Итак, ученый пребывает в перцептуальном мире, внутри которого он может проводить тщательно продуманные наблюдения и рафинированные эксперименты, и реальность этого мира перед лицом проблемы, занимающей его внимание, он не оспаривает. Что он ставит под вопрос, так это объекты этого мира, внутри которых обнаружились противоречия, или расхождения. Абстрагирование от этих спорных характеристик оставляет его все еще с перцептуальными объектами, конституирующими его научные данные; более того, с их помощью будет проверяться любая гипотеза, какую бы он ни выдвинул в качестве решения своей проблемы. Именно научное данное в мире, которому оно принадлежит, конституирует для него независимую реальность, т. е. реальность, не зависящую ни от каких гипотез. Поскольку он признает, что проблема в опыте может обнаружиться где угодно, о таких данных можно говорить как о независимых от любого объекта или структуры объектов; но такая проблема должна возникать в мире, который будет презентировать собственные неоспоримые научные данные. Иначе говоря, ученый никогда не подходит к миру в целом. Чтобы эпистемологическая проблема могла стать его проблемой, он должен перестать быть ученым-исследователем и стать философом.
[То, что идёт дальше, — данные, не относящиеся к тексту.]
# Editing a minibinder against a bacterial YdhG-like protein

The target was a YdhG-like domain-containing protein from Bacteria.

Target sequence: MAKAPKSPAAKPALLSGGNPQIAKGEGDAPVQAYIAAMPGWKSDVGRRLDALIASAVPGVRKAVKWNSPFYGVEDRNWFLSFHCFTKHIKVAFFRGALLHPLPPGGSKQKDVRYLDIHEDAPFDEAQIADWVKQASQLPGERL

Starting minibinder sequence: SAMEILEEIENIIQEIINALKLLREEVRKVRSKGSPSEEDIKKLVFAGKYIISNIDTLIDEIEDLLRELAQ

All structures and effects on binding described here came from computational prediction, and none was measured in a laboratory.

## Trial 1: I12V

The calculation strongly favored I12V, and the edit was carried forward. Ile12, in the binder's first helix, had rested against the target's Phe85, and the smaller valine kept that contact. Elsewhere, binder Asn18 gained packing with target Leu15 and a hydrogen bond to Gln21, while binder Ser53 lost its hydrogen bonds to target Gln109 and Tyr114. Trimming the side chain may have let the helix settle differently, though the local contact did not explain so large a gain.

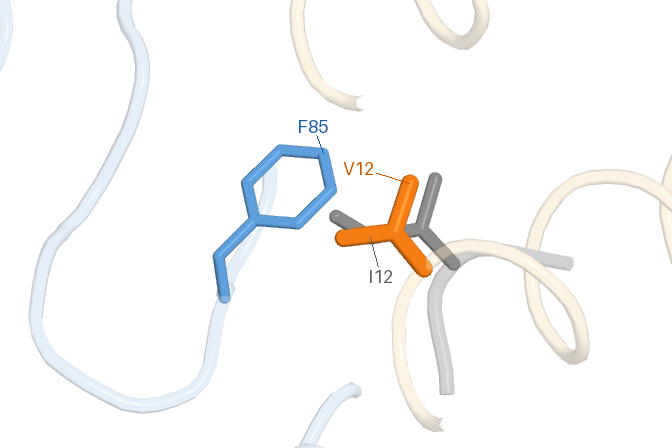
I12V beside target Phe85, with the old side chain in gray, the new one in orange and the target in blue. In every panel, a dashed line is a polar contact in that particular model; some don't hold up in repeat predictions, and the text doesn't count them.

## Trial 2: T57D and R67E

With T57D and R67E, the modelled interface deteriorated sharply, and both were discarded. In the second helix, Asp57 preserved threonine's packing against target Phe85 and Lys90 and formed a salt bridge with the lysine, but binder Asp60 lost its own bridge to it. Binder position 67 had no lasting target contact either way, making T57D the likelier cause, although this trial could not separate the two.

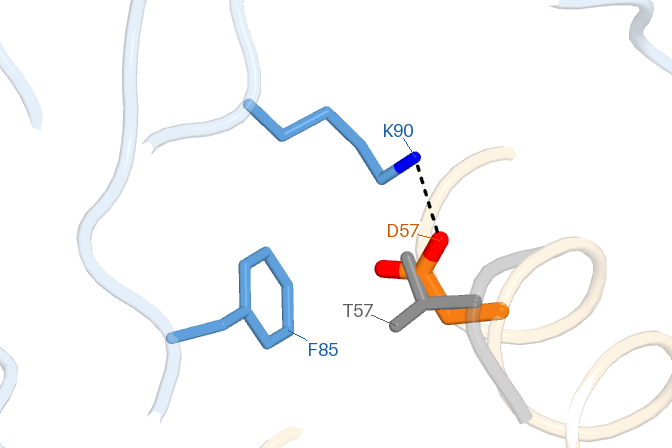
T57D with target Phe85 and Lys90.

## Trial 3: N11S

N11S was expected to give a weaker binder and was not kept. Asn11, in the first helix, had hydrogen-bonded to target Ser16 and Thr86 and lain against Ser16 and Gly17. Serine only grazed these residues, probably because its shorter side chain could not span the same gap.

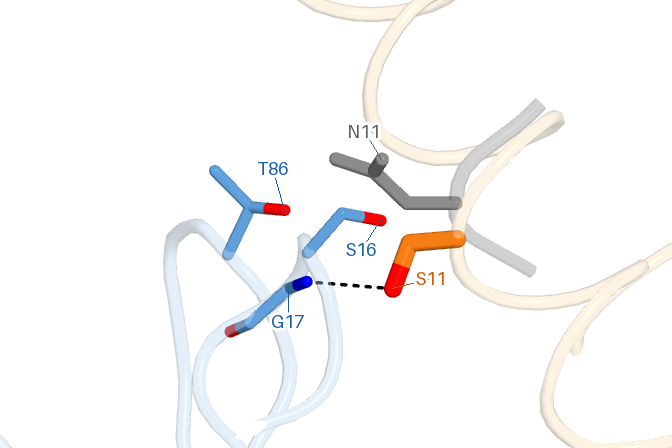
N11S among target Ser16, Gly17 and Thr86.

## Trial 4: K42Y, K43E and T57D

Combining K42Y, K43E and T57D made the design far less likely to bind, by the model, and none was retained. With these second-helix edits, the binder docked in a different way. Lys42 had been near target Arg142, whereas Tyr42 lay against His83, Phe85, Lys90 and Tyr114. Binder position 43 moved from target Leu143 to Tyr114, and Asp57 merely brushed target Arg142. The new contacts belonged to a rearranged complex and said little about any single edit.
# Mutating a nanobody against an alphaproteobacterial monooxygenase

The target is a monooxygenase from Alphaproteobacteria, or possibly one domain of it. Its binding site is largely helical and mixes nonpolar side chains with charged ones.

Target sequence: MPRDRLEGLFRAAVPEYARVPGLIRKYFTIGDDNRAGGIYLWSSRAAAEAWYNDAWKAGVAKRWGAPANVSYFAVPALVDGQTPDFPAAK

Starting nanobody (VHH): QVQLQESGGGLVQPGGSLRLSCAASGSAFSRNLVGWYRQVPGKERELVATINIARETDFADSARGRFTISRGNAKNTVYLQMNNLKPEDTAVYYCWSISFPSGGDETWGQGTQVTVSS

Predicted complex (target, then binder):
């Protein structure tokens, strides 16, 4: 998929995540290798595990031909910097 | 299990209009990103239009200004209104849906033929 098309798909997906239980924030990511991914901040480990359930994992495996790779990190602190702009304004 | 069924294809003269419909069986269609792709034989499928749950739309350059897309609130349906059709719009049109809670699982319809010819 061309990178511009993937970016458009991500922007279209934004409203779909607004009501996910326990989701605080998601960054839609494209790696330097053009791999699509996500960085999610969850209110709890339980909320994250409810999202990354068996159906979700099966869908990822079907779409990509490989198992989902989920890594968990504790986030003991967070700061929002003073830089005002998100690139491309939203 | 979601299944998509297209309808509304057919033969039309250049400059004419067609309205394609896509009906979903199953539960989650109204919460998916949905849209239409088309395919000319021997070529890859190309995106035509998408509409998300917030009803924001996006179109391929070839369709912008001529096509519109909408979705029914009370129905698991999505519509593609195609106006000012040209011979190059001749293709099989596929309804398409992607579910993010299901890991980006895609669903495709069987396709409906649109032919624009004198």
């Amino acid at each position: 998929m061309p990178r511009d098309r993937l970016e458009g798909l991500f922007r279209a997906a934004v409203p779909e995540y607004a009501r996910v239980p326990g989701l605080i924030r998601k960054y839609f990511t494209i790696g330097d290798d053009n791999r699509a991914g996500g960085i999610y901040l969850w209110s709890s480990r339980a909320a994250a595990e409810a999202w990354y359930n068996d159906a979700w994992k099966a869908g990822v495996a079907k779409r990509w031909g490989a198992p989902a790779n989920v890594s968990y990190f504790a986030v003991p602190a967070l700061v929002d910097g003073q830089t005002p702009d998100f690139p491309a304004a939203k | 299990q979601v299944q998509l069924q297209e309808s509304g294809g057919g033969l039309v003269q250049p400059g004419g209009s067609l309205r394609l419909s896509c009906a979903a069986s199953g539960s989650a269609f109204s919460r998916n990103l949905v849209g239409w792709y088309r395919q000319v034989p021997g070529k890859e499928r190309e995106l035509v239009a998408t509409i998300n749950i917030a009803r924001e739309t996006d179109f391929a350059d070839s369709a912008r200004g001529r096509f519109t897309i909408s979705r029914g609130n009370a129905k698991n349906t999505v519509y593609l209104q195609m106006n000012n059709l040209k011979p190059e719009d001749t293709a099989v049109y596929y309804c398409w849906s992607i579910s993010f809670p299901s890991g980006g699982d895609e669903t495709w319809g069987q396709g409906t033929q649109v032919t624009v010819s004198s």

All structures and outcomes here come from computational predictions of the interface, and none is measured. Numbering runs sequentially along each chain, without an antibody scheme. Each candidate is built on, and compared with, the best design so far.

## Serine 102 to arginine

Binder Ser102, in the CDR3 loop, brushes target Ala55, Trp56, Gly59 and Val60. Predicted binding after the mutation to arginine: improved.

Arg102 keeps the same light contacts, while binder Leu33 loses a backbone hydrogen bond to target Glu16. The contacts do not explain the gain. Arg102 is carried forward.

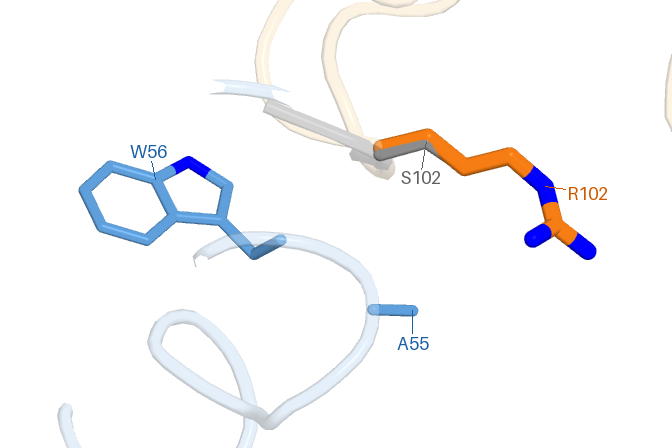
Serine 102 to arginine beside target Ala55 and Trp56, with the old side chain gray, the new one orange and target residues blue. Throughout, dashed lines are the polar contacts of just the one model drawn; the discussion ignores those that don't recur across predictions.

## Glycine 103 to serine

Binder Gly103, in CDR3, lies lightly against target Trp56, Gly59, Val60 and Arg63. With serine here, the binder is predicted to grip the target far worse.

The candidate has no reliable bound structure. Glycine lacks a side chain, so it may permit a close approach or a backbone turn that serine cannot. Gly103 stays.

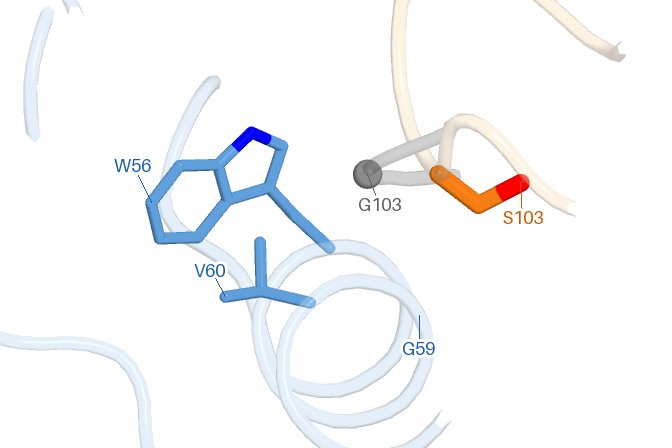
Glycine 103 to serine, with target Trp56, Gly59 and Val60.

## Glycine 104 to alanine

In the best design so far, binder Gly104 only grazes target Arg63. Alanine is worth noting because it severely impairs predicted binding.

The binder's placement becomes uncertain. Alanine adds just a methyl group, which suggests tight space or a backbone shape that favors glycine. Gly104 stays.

В области классической механики абстрагированные им пространство и время могли быть представлены в воображении как бесконечно делимые. Они были континуумами, фрагменты которых образовывали целостности этого абстрагированного перцептуального пространства и времени. Кроме того, в перцептуальном опыте проявлялись не только объемы, которые были континуумами, поддающимися таким подразделениям, но также содержания давления и сопротивления, которые тоже были континуумами, пригодными к таким подразделениям, соотносясь с физическим понятием массы как количества материи и как инерции. Эти контактные переживания занимают решающее место в восприятии, презентируя в манипуляторной области то, что символизируется в дистанционном опыте. Они образуют «материю» физического объекта, обещанного нашими дистанционными переживаниями. Объекты, наблюдаемые ученым, и аппарат, которым он пользуется и с помощью которого производит свои самые точные измерения, подлежат этой проверке перцептуальной реальностью. Контактный опыт должен соответствовать визуальному опыту, если объекты и их мир есть. Тесная корреляция массы и движения с материей перцептуального опыта и такая же тесная корреляция континуумов пространства и времени физической науки с континуумами, абстрагированными от перцептуального опыта, давали возможность без препон и несуразностей представлять научные объекты классической механики в перцептуальном поле научных данных ученого.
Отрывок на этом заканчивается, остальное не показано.